Lafayette poured himself more wine.
“If he were less a god…”
“How do you mean, sir?”
“Oh, if it were the old Marechal de Noailles, I would send for one of the ladies of the camp, who would dance and laugh and take him to her bed and that would be the end of his rage. You Americans are not immune to the charms of Venus, but he is. He wants to return to Martha and only Martha. Would that I were so constant.”
“You want to return to Adrienne; you speak of her every day.”
Lafayette looked at George, hard, as if he feared to be made game of. Then he looked away, swirled his wine and stood up suddenly.
“This has affected me more than I realised. I am a bore. You think only of your Betsy, and perhaps you Americans are immune to Mademoiselle Venus after all. You are all great men.” The marquis sounded bitter, a side of him George had never witnessed before.

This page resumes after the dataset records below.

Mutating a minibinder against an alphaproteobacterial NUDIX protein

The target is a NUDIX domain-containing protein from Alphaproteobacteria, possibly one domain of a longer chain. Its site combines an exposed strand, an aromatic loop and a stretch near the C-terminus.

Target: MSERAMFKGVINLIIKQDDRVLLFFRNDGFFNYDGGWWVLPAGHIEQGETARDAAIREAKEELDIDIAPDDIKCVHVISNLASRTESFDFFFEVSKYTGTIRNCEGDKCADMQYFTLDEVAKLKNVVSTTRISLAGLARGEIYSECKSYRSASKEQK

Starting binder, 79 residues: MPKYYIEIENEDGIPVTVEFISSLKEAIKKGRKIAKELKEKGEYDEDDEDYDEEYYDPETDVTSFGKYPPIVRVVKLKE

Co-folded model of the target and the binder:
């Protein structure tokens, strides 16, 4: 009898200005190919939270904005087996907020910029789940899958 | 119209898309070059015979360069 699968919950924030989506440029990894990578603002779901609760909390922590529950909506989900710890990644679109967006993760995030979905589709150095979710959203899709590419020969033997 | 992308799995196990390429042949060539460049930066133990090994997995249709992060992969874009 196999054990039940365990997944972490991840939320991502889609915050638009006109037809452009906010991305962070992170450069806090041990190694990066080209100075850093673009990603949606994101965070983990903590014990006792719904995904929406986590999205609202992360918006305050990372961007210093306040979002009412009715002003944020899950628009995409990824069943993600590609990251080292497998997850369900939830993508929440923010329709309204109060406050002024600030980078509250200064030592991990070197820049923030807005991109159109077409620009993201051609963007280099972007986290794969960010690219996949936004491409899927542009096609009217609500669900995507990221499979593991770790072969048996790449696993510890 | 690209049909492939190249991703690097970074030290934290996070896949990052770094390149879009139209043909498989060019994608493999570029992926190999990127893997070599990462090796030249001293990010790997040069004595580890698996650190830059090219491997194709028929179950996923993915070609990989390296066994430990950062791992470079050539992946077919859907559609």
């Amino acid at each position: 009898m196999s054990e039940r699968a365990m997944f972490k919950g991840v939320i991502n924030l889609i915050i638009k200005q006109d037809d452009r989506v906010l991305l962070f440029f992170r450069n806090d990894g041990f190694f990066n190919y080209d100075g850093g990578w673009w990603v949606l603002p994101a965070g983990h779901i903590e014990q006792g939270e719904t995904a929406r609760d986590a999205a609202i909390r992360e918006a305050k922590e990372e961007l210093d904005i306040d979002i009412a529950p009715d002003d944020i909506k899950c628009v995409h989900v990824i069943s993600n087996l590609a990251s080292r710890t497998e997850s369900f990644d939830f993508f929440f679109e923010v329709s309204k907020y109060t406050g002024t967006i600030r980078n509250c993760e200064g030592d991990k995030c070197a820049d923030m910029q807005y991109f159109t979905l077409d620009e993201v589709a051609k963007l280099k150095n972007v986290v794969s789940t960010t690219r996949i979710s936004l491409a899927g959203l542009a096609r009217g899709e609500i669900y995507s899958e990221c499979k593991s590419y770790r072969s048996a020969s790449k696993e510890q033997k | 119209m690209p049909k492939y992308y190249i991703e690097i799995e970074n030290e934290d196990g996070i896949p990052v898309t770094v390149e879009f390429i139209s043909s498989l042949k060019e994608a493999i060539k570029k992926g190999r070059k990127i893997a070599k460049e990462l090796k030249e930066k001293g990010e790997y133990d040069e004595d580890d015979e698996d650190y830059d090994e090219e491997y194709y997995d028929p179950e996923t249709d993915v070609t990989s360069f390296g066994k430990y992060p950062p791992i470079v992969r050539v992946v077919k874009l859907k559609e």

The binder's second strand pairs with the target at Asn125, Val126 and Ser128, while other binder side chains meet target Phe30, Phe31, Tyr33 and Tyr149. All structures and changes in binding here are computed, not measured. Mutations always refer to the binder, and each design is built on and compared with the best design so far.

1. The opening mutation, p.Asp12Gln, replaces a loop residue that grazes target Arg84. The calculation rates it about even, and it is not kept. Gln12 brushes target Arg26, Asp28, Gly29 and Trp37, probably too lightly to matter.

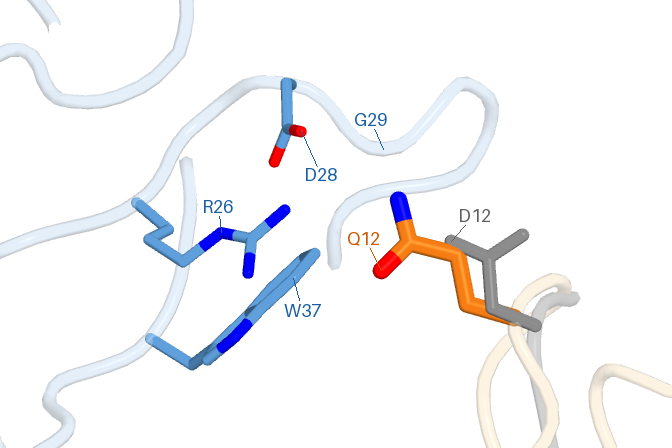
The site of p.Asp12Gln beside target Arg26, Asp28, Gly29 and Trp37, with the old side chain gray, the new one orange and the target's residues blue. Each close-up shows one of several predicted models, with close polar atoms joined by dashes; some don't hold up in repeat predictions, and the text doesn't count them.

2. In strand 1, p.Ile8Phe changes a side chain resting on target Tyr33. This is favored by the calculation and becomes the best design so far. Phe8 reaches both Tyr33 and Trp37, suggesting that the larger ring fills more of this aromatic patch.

George took a deep breath. “I’m not a perfect man, Marquis. I’m a soldier. I’ve lain with other women an’ thanked ’em for it. But I wouldn’t ask one to go to the general. An’ he wouldn’t want it. An’ Betsy seems so far away, for all she’s just across the river.” He paused in thought for a moment, and then plunged on. “Think we’ll ever win this war? When we lost Charleston I thought of quitting. An’ you know what held me, Marquis? It wasn’t love of my country. It was the knowledge that there’s nothing else I’m good for. I’ve been a soldier so long I can’t go back, can I? I can’t make hats for the gentry in Williamsburg, although five years ago that was my only ambition.”